Health care journalists themselves are the first to acknowledge this disturbing trend. Fully 94 percent of the reporters interviewed agree that media downsizing has seriously hurt the quality of health news coverage. Here are some of the other key findings of the survey, according to Hot Topics in Journalism and Mass Communcation :
• Forty percent of the reporters surveyed say the number of health reporters at their organization has gone down since they’ve been there, and 11 percent say they personally have been laid off over the past few years due to downsizing.
• Nearly nine in ten respondents think health care coverage leans too much toward short “quick hit” stories, and two-thirds say the trend toward shorter stories has gotten worse in the past few years.
• A majority of respondents say there is too much coverage of consumer or lifestyle health, and too little of health policy, health care quality, and health disparities.
• Just under half of the journalists surveyed say that their organization sometimes or frequently bases stories on news releases without substantial additional reporting.

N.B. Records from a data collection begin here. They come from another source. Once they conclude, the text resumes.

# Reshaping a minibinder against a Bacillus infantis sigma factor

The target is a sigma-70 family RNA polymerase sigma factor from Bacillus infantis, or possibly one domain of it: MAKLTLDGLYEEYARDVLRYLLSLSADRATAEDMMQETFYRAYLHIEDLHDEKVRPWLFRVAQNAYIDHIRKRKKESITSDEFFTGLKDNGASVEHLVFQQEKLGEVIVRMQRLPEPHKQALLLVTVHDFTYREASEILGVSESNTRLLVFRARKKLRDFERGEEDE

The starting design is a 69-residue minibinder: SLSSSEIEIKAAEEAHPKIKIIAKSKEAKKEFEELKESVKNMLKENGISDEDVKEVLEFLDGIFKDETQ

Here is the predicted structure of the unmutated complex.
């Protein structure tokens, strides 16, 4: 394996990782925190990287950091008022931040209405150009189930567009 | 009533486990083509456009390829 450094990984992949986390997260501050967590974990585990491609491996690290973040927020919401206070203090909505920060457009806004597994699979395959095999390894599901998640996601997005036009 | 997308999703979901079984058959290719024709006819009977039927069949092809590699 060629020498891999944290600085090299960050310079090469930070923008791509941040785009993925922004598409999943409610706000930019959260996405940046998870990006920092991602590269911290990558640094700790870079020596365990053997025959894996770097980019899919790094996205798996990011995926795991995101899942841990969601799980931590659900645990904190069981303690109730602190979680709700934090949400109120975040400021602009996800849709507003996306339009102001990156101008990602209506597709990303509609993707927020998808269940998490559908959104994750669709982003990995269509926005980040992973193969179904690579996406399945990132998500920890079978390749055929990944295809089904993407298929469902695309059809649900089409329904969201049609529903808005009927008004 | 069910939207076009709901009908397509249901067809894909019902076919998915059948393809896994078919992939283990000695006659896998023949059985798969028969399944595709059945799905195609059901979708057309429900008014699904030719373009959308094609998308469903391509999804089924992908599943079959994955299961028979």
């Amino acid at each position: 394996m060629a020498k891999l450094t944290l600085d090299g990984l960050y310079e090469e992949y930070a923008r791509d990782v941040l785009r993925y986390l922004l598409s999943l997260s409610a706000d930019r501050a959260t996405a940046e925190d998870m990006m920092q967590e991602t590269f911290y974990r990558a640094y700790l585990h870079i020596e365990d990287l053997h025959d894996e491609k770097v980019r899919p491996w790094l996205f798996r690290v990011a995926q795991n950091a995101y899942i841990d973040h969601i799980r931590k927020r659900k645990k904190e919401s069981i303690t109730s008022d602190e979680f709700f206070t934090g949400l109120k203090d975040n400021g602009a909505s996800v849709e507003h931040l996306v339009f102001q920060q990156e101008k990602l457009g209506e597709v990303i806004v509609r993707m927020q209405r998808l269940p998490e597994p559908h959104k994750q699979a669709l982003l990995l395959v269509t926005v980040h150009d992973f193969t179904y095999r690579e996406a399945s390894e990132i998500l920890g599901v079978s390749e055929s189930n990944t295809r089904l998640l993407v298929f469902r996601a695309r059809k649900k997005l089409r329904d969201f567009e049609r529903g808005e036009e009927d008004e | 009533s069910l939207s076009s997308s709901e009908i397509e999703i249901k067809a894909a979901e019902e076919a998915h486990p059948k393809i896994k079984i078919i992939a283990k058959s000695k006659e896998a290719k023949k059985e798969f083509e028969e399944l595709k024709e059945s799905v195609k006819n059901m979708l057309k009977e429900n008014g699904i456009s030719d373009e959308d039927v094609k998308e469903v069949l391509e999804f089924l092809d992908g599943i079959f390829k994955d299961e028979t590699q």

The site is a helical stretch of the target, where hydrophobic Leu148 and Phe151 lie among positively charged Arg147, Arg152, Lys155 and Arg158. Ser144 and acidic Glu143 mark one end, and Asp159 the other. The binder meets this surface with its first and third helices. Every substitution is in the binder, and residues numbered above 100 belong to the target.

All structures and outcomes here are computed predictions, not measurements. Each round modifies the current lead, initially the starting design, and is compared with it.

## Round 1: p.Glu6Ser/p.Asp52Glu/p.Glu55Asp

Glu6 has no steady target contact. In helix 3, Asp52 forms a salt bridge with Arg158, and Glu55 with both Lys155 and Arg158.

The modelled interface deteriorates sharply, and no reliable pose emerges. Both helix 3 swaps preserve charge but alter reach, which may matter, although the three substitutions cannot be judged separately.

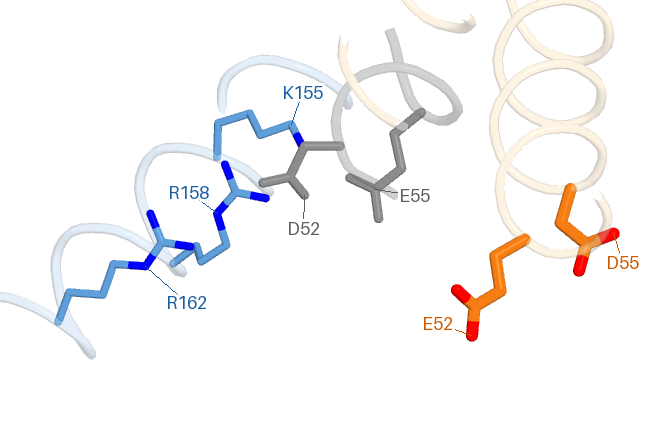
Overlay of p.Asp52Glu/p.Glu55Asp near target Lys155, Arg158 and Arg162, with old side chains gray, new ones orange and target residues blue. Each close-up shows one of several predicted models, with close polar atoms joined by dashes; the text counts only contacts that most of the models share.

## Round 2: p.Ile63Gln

And if all of that is not alarming enough, here’s a really scary finding:
• About one in 10 journalists in the survey say his or her own organization sometimes or frequently allows advertisers, sales staff or sponsors to influence story selection or content. Yikes! What's happening to the separation of editorial and business -- a bedrock principle of journalism?
You might ask: why does any of this matter? For the answer, one has only to look at the difference in the way media organizations have covered the current swine flu outbreak. While newspapers with experienced health reporters like The New York Times and The Boston Globe provided thoughtful and measured coverage of the epidemic, other media outlets have been less circumspect. Here’s some interesting commentary by Stacey Woelfel, chairman of the Association of Electronic Journalists, berating her fellow television journalists for sensationalizing the current outbreak and literally beating the story to death in the race for ratings.
Despite such sensationalistic coverage, health officials in the current administration have so far refrained for insisting that Americans get inoculated against the latest flu strain. Perhaps the public health community learned its lesson from the last swine flu scare in the 1970s, when the Ford administration ramped up production of a poorly designed vaccine. In the end, the vaccine ended up killing and crippling more people than the flu itself.
The 1970s debacle is precisely why good health coverage matters. We need experienced science and medical journalists who can provide the kind of accurate and authoritative coverage that allows policy makers to make wise decisions about the public's health. This time around, the nation's top health advisors managed to ignore the media cacophony and do what they thought was right. Next time, we may not be so lucky.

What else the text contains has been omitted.